Il caso Jimmy Lai riassume la storia recente di Hong Kong e dà una dimensione umana al dramma politico. Lai è un rifugiato cinese che aveva costruito dal niente il proprio successo nell’industria tessile della colonia britannica e a un certo punto della vita decise di investire il capitale nella stampa, spiegando che «l’informazione è libertà».
[…] Nato in Cina nel 1947 da una famiglia di possidenti terrieri del Guangdong punita dal nuovo governo comunista, era arrivato da ragazzo nella colonia britannica per lasciarsi alle spalle il pauperismo eretto a sistema di governo sociale da Mao. Negli Anni 70 aprì a Hong Kong un’industria tessile e impose anche sul mercato cinese il suo marchio di abbigliamento economico ispirato alla moda occidentale.
LA COPERTINA DI TIME SULLA RIVOLUZIONE DEGLI OMBRELLI DI HONG KONG (JIMMY LAI NEL CERCHIO GIALLO)
Era già milionario, nel 1989, quando lo sdegno per il massacro di piazza Tienanmen lo spinse in politica.

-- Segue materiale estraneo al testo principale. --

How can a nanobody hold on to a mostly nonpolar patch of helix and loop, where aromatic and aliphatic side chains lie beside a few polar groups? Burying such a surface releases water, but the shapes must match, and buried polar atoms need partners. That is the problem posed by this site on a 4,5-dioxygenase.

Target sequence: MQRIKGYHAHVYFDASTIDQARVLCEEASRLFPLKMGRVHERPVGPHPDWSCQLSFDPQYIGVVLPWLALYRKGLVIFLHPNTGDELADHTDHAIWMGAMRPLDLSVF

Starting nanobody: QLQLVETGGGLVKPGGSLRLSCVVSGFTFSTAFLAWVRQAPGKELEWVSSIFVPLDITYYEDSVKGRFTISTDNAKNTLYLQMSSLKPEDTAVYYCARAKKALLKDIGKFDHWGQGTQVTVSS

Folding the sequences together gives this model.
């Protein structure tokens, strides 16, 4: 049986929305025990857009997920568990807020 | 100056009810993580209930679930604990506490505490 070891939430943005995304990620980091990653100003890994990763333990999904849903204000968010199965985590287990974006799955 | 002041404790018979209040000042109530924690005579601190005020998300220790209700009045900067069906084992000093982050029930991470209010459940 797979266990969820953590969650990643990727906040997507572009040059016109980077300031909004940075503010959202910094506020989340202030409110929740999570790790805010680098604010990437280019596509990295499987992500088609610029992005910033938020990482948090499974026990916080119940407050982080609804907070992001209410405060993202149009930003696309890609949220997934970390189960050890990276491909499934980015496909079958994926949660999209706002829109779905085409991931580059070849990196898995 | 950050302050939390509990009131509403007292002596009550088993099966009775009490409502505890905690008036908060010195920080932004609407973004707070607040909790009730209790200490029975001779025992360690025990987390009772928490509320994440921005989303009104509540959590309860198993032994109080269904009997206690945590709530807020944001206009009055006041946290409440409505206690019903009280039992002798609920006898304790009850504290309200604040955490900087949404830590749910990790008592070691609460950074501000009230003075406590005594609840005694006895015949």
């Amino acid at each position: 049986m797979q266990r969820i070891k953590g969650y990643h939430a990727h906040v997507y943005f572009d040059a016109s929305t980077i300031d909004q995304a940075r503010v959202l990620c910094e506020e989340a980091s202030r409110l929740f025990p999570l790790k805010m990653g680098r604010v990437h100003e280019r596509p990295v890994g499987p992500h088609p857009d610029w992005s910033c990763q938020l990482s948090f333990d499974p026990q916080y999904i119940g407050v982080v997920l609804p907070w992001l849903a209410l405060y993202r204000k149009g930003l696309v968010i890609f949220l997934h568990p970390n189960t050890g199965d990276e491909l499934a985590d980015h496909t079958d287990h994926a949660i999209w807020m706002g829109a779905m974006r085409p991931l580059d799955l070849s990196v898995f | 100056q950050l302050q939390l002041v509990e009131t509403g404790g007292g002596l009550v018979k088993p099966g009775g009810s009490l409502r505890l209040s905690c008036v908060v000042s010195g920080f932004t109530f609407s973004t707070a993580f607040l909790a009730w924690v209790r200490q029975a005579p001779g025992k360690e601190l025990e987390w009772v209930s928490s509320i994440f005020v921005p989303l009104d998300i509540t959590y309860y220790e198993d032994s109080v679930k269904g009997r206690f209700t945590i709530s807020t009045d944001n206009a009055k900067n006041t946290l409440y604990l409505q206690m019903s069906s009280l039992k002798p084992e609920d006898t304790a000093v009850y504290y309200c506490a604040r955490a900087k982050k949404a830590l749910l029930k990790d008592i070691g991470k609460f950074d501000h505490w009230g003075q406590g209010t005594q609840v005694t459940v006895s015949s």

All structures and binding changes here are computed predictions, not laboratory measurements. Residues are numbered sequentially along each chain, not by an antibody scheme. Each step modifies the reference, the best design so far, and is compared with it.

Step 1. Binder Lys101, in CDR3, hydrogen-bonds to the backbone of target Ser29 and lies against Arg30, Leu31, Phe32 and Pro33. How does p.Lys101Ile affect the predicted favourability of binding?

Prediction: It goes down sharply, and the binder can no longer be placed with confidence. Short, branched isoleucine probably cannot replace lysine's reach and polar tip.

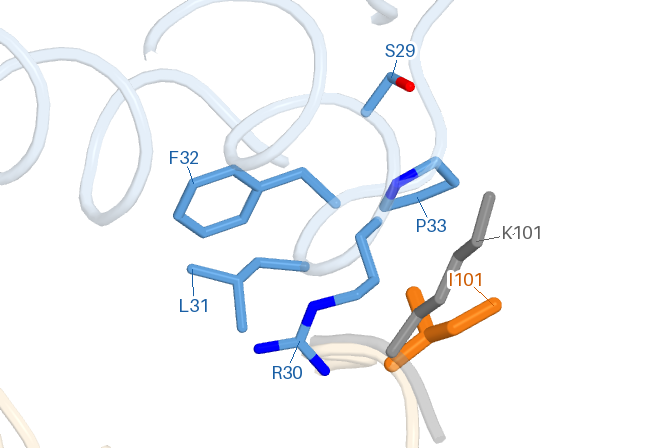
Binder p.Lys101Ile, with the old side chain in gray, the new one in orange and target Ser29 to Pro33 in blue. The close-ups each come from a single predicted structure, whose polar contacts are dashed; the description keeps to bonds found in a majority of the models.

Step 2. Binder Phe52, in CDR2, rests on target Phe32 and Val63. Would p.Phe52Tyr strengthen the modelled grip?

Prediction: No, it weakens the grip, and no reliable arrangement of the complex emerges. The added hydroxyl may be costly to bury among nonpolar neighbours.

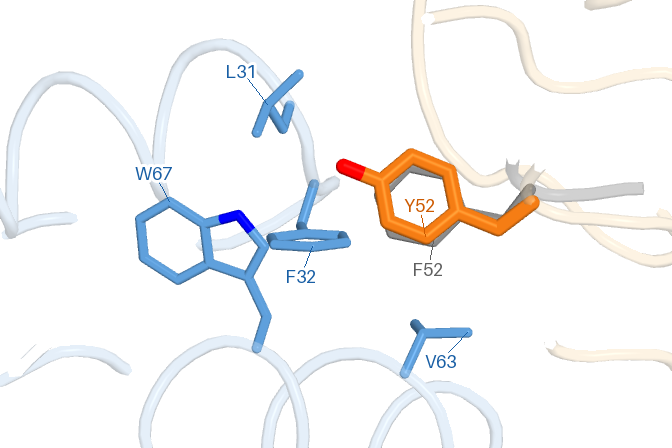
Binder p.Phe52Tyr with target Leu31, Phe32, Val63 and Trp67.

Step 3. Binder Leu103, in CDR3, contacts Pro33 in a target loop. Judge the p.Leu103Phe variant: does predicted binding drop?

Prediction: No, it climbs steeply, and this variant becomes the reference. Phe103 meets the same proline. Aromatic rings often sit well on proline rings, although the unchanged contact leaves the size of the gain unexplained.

Scrisse un articolo su una rivista hongkonghese nel quale definiva il primo ministro cinese Li Peng «un figlio di buona donna». Il suo futuro come industriale in affari anche sul mercato della Repubblica popolare era segnato. Jimmy Lai decise di dedicarsi solo alla stampa e fondò Apple Daily , giornale democratico che voleva difendere e allargare le «libertà speciali» dell’ex colonia britannica.
Il lungo ritorno di Hong Kong alla Cina era cominciato nel 1984, quando Pechino e Londra (potenza coloniale dal 1841 dopo aver vinto la Guerra dell’oppio) firmarono la Joint Declaration per la restituzione, fissandola al 1997.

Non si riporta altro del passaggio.